_WORK ORDER_
Repeat the entries shown below with every word and mark intact.

_Dataset excerpts_
========
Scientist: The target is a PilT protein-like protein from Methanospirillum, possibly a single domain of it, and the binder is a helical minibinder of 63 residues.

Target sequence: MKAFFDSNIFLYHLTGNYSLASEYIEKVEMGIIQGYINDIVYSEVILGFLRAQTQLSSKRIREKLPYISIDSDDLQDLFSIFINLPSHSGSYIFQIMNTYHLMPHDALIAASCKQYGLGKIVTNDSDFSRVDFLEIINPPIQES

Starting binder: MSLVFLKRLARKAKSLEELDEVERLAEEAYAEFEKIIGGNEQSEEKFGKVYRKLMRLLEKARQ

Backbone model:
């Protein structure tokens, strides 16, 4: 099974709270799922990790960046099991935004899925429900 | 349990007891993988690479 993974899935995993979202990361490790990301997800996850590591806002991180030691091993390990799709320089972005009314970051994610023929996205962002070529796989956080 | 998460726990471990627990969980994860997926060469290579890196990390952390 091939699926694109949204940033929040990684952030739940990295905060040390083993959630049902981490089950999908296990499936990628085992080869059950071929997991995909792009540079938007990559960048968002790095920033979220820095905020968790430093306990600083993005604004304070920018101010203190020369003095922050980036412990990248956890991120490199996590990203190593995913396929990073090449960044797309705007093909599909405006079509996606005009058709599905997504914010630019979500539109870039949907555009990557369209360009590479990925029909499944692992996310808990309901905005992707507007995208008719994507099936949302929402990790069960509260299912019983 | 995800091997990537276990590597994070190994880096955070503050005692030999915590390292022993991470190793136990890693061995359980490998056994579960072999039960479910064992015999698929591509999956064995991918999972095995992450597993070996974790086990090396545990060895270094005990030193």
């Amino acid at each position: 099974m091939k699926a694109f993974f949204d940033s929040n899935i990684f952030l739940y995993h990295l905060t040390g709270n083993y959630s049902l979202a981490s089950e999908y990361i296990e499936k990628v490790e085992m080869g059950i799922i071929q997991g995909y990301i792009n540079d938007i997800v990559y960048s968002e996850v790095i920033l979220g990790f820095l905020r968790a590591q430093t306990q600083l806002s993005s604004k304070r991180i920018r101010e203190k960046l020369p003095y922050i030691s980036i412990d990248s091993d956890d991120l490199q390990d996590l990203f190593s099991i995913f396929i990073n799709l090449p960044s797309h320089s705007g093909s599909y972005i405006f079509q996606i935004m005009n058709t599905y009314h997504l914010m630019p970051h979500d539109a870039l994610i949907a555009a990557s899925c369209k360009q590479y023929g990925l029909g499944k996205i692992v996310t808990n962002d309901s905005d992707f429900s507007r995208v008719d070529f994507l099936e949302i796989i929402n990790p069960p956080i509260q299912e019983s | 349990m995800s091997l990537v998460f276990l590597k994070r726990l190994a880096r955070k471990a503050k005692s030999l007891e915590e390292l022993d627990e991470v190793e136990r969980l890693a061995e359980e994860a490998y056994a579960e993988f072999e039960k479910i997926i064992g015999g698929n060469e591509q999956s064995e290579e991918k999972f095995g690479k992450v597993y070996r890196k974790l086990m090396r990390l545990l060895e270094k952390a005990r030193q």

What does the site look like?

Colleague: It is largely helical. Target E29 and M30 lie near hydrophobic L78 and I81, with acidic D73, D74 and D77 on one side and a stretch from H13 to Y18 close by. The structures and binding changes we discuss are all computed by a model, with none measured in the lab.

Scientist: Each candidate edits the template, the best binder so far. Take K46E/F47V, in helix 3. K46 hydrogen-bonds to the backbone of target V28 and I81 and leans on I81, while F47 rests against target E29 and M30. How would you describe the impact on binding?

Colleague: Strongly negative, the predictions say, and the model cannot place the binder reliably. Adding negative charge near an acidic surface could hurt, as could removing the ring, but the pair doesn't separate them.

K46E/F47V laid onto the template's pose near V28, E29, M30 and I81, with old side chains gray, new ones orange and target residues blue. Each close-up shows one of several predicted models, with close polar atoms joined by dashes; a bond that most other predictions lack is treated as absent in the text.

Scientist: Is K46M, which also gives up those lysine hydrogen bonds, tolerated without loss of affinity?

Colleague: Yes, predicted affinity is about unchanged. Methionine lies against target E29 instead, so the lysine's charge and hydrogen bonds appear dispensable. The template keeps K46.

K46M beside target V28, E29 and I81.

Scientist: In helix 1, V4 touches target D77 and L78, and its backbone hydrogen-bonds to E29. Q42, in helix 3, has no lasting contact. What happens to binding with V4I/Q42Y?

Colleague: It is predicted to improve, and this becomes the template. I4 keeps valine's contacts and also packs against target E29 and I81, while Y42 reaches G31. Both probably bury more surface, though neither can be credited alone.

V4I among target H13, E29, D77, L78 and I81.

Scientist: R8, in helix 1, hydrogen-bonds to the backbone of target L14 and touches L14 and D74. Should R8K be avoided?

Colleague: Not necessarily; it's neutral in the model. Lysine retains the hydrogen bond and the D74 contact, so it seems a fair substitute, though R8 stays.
========
_RESPONSE BOX_
Scientist: The target is a PilT protein-like protein from Methanospirillum, possibly a single domain of it, and the binder is a helical minibinder of 63 residues.

Target sequence: MKAFFDSNIFLYHLTGNYSLASEYIEKVEMGIIQGYINDIVYSEVILGFLRAQTQLSSKRIREKLPYISIDSDDLQDLFSIFINLPSHSGSYIFQIMNTYHLMPHDALIAASCKQYGLGKIVTNDSDFSRVDFLEIINPPIQES

Starting binder: MSLVFLKRLARKAKSLEELDEVERLAEEAYAEFEKIIGGNEQSEEKFGKVYRKLMRLLEKARQ

Backbone model:
């Protein structure tokens, strides 16, 4: 099974709270799922990790960046099991935004899925429900 | 349990007891993988690479 993974899935995993979202990361490790990301997800996850590591806002991180030691091993390990799709320089972005009314970051994610023929996205962002070529796989956080 | 998460726990471990627990969980994860997926060469290579890196990390952390 091939699926694109949204940033929040990684952030739940990295905060040390083993959630049902981490089950999908296990499936990628085992080869059950071929997991995909792009540079938007990559960048968002790095920033979220820095905020968790430093306990600083993005604004304070920018101010203190020369003095922050980036412990990248956890991120490199996590990203190593995913396929990073090449960044797309705007093909599909405006079509996606005009058709599905997504914010630019979500539109870039949907555009990557369209360009590479990925029909499944692992996310808990309901905005992707507007995208008719994507099936949302929402990790069960509260299912019983 | 995800091997990537276990590597994070190994880096955070503050005692030999915590390292022993991470190793136990890693061995359980490998056994579960072999039960479910064992015999698929591509999956064995991918999972095995992450597993070996974790086990090396545990060895270094005990030193």
């Amino acid at each position: 099974m091939k699926a694109f993974f949204d940033s929040n899935i990684f952030l739940y995993h990295l905060t040390g709270n083993y959630s049902l979202a981490s089950e999908y990361i296990e499936k990628v490790e085992m080869g059950i799922i071929q997991g995909y990301i792009n540079d938007i997800v990559y960048s968002e996850v790095i920033l979220g990790f820095l905020r968790a590591q430093t306990q600083l806002s993005s604004k304070r991180i920018r101010e203190k960046l020369p003095y922050i030691s980036i412990d990248s091993d956890d991120l490199q390990d996590l990203f190593s099991i995913f396929i990073n799709l090449p960044s797309h320089s705007g093909s599909y972005i405006f079509q996606i935004m005009n058709t599905y009314h997504l914010m630019p970051h979500d539109a870039l994610i949907a555009a990557s899925c369209k360009q590479y023929g990925l029909g499944k996205i692992v996310t808990n962002d309901s905005d992707f429900s507007r995208v008719d070529f994507l099936e949302i796989i929402n990790p069960p956080i509260q299912e019983s | 349990m995800s091997l990537v998460f276990l590597k994070r726990l190994a880096r955070k471990a503050k005692s030999l007891e915590e390292l022993d627990e991470v190793e136990r969980l890693a061995e359980e994860a490998y056994a579960e993988f072999e039960k479910i997926i064992g015999g698929n060469e591509q999956s064995e290579e991918k999972f095995g690479k992450v597993y070996r890196k974790l086990m090396r990390l545990l060895e270094k952390a005990r030193q």

What does the site look like?

Colleague: It is largely helical. Target E29 and M30 lie near hydrophobic L78 and I81, with acidic D73, D74 and D77 on one side and a stretch from H13 to Y18 close by. The structures and binding changes we discuss are all computed by a model, with none measured in the lab.

Scientist: Each candidate edits the template, the best binder so far. Take K46E/F47V, in helix 3. K46 hydrogen-bonds to the backbone of target V28 and I81 and leans on I81, while F47 rests against target E29 and M30. How would you describe the impact on binding?

Colleague: Strongly negative, the predictions say, and the model cannot place the binder reliably. Adding negative charge near an acidic surface could hurt, as could removing the ring, but the pair doesn't separate them.

K46E/F47V laid onto the template's pose near V28, E29, M30 and I81, with old side chains gray, new ones orange and target residues blue. Each close-up shows one of several predicted models, with close polar atoms joined by dashes; a bond that most other predictions lack is treated as absent in the text.

Scientist: Is K46M, which also gives up those lysine hydrogen bonds, tolerated without loss of affinity?

Colleague: Yes, predicted affinity is about unchanged. Methionine lies against target E29 instead, so the lysine's charge and hydrogen bonds appear dispensable. The template keeps K46.

K46M beside target V28, E29 and I81.

Scientist: In helix 1, V4 touches target D77 and L78, and its backbone hydrogen-bonds to E29. Q42, in helix 3, has no lasting contact. What happens to binding with V4I/Q42Y?

Colleague: It is predicted to improve, and this becomes the template. I4 keeps valine's contacts and also packs against target E29 and I81, while Y42 reaches G31. Both probably bury more surface, though neither can be credited alone.

V4I among target H13, E29, D77, L78 and I81.

Scientist: R8, in helix 1, hydrogen-bonds to the backbone of target L14 and touches L14 and D74. Should R8K be avoided?

Colleague: Not necessarily; it's neutral in the model. Lysine retains the hydrogen bond and the D74 contact, so it seems a fair substitute, though R8 stays.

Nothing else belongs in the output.